Apart from the stator and rotor structure, the reluctance motor has switching circuits to produce variable reluctance.
Variable Reluctance Stepper Motor Working
Variable reluctance stepper works fundamentally on the principle of variable reluctance. To produce the variable reluctance, a switching circuit is used to excite the stator windings at different phases. The switching circuit consists of an inverter circuit which can produce a variable AC from a fixed DC supply. To obtain the variable magnetic field, the triggering angle of the inverter circuit is varied periodically such that each of the phases of the stator windings is excited with maximum energy at one particular instant.
Generally in an inverter circuit, the delay angle triggering each device is 60 degrees. It can be varied periodically. One more method of obtaining the variable reluctance is by designing the rotor and stator poles such that, air gap among them is varied. Varied in the sense, at one instant, the air gap is maximum and at the other instance, the air gap is minimum. This is obtained by using a toothed type of rotor.
When one phase of the stator has maximum energy, the rotor is aligned to that stator at that moment. As we discussed it follows the reluctance principle. As per the reluctance principle, the magnetic flux flows through the minimum reluctance path. Just like the current flows through the minimum resistance path. The reluctance is the magnetic equivalent of resistance and flux is the magnetic equivalent of current. So when one phase of the stator has maximum energy, the rotor is aligned to it.
Once the energy is shifted, by using the switching circuit, the rotor also shifts its position to the new phase where reluctance is minimum. The angle by which it rotates is called a step angle. It is defined as Step Angle = (360/m*Nr), where m is the number of phases and Nr is a number of rotor poles. For six poles, 4 phase the step angle would be approximately 15 degrees. It can be noted that the step angle for a particular machine is fixed, as we can’t vary the number of phases or number of rotor poles.
The advantages of variable reluctance stepper motor include the following
- Its rotation is in stepped form. It is very useful for a particular operation where we don’t need continuous motion.
- Losses are very less as most of the material is made of magnetic material.
- It can run with both AC and DC supply
- Due presence of electronic devices production of variable reluctance is very easy.
Disadvantages of Variable reluctance stepper motor
- Speed control is not possible for this machine, as it rotates in steps.

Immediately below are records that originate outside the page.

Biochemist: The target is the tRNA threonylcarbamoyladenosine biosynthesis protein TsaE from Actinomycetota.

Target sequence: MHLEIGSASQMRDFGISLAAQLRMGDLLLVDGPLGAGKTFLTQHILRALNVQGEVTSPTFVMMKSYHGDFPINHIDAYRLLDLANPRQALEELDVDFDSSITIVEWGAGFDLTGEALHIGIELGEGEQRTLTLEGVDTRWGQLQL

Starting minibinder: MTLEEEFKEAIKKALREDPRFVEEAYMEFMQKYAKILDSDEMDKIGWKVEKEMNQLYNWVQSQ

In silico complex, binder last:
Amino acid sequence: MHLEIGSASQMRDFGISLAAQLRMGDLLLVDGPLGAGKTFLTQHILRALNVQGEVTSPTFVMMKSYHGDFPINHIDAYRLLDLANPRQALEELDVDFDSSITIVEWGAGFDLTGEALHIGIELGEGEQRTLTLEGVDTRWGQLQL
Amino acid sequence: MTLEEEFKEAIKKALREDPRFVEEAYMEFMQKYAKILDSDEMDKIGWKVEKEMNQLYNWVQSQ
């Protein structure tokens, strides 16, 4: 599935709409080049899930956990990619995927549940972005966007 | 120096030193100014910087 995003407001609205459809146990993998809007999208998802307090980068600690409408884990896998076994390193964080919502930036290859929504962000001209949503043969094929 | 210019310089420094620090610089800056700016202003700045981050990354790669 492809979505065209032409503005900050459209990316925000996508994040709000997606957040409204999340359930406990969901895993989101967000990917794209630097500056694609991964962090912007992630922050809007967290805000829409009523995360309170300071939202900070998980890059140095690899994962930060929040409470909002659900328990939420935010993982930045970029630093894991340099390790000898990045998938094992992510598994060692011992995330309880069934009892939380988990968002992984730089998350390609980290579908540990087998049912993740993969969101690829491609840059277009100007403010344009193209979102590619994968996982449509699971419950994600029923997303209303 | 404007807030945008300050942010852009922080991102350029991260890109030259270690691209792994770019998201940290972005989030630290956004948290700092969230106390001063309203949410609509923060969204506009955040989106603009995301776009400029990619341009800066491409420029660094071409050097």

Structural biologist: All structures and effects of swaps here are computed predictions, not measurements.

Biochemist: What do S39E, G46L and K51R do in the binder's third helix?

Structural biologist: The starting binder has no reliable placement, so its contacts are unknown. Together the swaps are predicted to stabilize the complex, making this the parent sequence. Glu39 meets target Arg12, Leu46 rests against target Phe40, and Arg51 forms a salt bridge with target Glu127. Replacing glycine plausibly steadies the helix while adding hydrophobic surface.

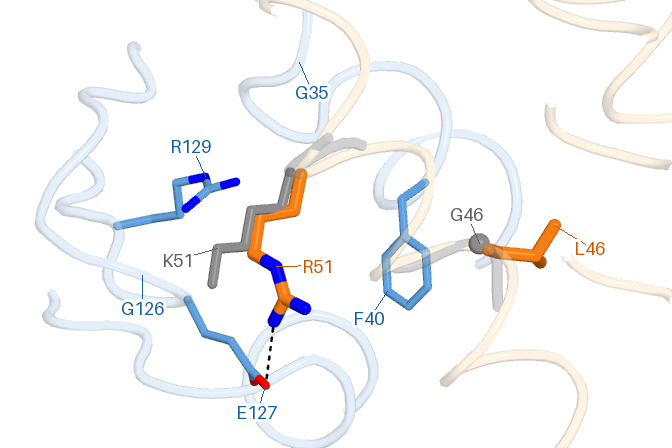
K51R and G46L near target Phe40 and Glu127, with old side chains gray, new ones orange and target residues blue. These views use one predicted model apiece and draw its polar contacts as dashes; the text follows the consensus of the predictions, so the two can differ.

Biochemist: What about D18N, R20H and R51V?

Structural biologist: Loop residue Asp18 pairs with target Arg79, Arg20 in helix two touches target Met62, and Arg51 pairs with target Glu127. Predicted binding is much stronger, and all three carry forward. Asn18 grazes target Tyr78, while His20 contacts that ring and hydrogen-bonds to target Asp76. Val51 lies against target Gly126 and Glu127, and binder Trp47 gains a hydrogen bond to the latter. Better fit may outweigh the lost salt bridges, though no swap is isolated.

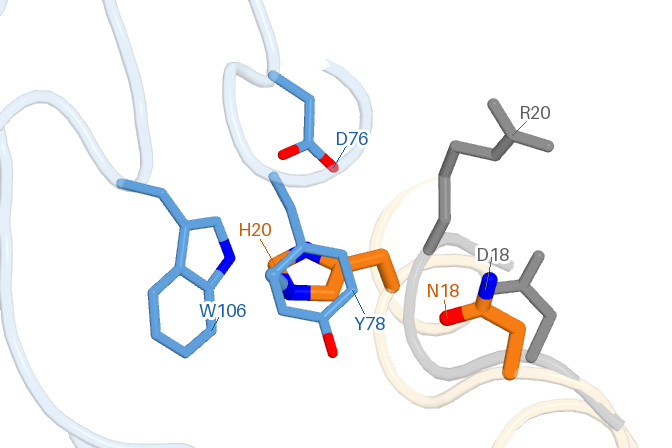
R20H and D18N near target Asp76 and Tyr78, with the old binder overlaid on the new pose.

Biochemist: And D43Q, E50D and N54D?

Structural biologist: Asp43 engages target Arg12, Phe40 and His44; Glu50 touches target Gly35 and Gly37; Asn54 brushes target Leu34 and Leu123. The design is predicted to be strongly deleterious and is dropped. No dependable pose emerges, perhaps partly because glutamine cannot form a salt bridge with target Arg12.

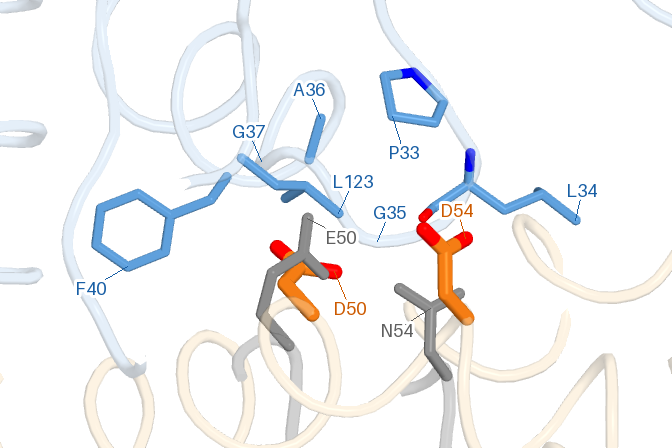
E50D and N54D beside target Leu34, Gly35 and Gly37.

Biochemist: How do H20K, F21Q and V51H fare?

- For a particular operation, the step size is fixed.
- Due to its step rotation, it has less number of applications
- The electronic devices cause some losses such as switching losses.
The applications of variable reluctance stepper motor include the following.
As mentioned, due to its stepped rotation it has less number of applications. Mostly these types of motors are used in toys, tape recorders, advanced clocks, printing machines, etc.
Hence, this is all about an overview of the variable reluctance stepper motor. We have seen the operation, constructional aspects, and advantages of the stepper motor. By varying the firing angle we can vary different control aspects of the machine. And we can form a closed-loop operation of the motor circuits and using controllers like PID, space vector controller, etc. It is interesting to think in variable reluctance stepper motor, is it possible to obtain the rotation of the rotor in both clockwise and counterclockwise direction?